The additional limitations when viewed individually and when viewed as an ordered combination, and pursuant to the broadest reasonable interpretation, do not integrate the abstract idea into a practical application because each of the additional elements are recited at high level of generality implementing the abstract idea on a computer (i.e. apply it) or generally linking the use of the judicial exception to a particular technological environment. Specifically,
With respect to the limitation, [acquiring] at a server device of an in-store customer product recommendation system, an attribute of a customer from an edge device, the customer using the edge device and who is visiting a store adopting the in-store customer product recommendation system, Examiner notes that this limitation is recited at a high level of generality and merely generally links the abstract idea to a particular technological environment (i.e., a generic device in a store and a generic server to transmit a recommendation to the device). See spec paragraph [0021] “the edge device 1 may also be a device of various kinds serving as a contact point between a customer visiting a store and the information processing system S or a system incorporating such a device. For example, the edge device 1 may be an information processing device such as a self-service point-of- sale (POS) terminal, a smartphone of the customer, or a tablet terminal provided at the store for customer use.”

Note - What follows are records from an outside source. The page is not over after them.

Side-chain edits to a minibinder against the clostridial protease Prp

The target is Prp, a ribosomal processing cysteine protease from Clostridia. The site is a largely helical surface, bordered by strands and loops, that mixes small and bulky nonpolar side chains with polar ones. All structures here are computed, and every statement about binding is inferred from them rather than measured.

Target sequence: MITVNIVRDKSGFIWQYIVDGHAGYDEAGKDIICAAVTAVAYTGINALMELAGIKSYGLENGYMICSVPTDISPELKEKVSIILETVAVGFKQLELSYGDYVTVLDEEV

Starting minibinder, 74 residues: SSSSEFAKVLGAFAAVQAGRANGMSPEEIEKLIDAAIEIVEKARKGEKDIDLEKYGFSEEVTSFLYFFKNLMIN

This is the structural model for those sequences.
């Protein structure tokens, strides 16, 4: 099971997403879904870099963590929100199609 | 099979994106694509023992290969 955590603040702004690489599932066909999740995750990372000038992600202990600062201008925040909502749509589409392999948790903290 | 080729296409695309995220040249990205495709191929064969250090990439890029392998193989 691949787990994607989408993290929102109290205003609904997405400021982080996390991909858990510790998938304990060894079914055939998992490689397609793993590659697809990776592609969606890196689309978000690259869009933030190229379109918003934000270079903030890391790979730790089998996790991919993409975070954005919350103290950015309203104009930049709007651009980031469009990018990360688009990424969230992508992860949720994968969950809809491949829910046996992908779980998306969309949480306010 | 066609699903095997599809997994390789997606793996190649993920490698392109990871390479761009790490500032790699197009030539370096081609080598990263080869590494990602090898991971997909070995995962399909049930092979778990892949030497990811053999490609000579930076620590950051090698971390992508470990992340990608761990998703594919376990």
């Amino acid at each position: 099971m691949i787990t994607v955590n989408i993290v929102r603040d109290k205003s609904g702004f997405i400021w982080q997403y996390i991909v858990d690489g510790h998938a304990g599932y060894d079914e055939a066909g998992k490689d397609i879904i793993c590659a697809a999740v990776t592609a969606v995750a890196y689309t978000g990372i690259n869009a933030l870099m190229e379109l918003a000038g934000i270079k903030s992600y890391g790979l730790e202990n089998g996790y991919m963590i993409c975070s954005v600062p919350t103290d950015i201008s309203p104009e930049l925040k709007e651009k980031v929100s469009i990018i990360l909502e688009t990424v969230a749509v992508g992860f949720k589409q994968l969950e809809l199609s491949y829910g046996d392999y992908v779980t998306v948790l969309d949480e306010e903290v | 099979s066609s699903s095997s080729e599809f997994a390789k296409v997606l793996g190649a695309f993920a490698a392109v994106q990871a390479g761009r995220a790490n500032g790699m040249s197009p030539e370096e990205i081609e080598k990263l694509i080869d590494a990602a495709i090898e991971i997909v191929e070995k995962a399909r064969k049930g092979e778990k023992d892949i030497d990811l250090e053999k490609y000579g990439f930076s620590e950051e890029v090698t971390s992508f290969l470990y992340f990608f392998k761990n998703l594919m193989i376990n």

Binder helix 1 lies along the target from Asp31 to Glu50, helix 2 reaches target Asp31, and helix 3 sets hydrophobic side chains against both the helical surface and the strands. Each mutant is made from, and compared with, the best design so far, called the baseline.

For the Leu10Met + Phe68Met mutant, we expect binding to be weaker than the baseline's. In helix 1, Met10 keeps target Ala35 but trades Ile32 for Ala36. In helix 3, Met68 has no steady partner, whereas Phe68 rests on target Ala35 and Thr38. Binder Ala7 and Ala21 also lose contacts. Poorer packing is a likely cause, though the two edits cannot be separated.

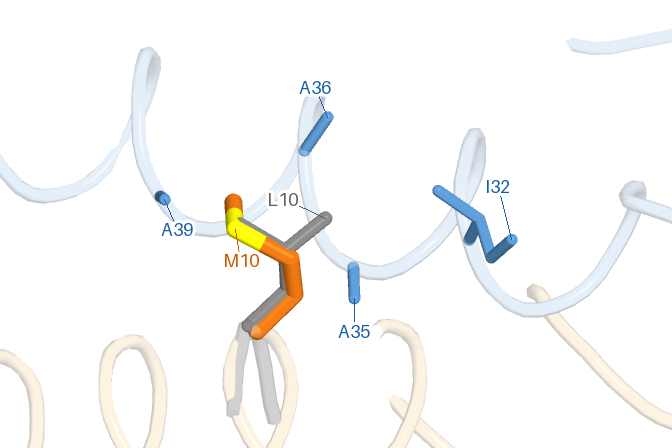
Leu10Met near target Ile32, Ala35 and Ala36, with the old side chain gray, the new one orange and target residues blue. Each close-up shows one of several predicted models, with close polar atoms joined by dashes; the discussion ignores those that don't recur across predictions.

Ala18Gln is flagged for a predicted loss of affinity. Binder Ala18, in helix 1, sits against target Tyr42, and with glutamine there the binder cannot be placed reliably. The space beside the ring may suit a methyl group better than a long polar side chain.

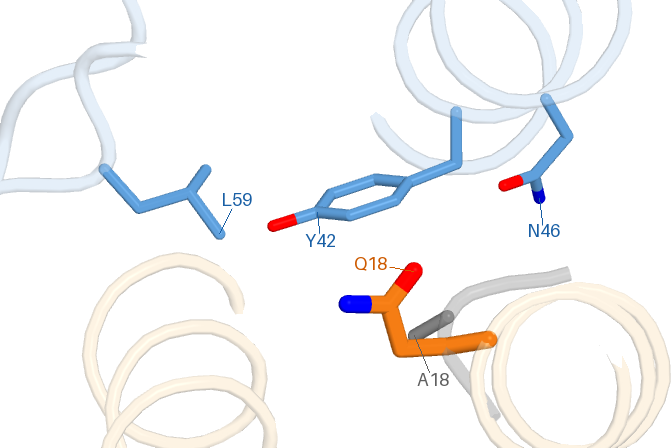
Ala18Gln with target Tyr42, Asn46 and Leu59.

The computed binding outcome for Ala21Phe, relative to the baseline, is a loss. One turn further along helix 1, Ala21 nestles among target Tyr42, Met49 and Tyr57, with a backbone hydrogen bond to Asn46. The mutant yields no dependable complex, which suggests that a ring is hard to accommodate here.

With respect to the limitation [generating], at the service device, [an inquiry prompt] and inputting the inquiry prompt to a generative Al stored in a memory unit of the server device, the generative Al having been functionalized to generate a response to the inquiry prompt and acquire the generated response from the generative Al, Examiner has reviewed Applicant’s specification and notes that paragraph [0050] recites “[]n this example embodiment, an LLM is used as generative AI. However, the generative AI may be any other type of generative AI that can generate a text response and is not limited to an LLM”, paragraph [0127] recites “[i]n some embodiments, the additional machine learning model(s) can be supervised machine learning model(s)” and paragraph [0164] recites “the additional machine learning model(s) can be supervised machine learning model(s).” Examiner notes that the claimed recitation of generative artificial intelligence models (such as generic generative AI) is similar to Claim 2 of Example 47 in the July 2024 Subject Matter Eligibility Examples published by the USPTO available at https://www.uspto.gov/patents/laws/examination-policy/subject-matter-eligibility where the training a machine learning model using a backpropagation algorithm was not found to integrate the abstract idea into a practical application. Additionally, see Recentive Analytics, Inc. v. Fox Corp. et al., No. 2023-2437, slip op. at 18 (Fed. Cir. Apr. 18, 2025) holding that claims “that do no more than claim the application of generic machine learning to new data environments, without disclosing improvements to the machine learning models to be applied, are patent ineligible under § 101.” Here, Examiner takes the position the use of a generic generative AI model to generate a response based an inquiry prompt is the mere application of generic machine learning to a new data environment. Because no improvement to the underlying machine learning models is disclosed, this limitation does not integrate the abstract idea into a practical application. Examiner adds that specifying that the generative AI is stored in generic memory of a service device merely generally links the abstract idea to a particular technological environment or merely uses a computer as a tool to perform the abstract idea (i.e., a server to run the generative AI model).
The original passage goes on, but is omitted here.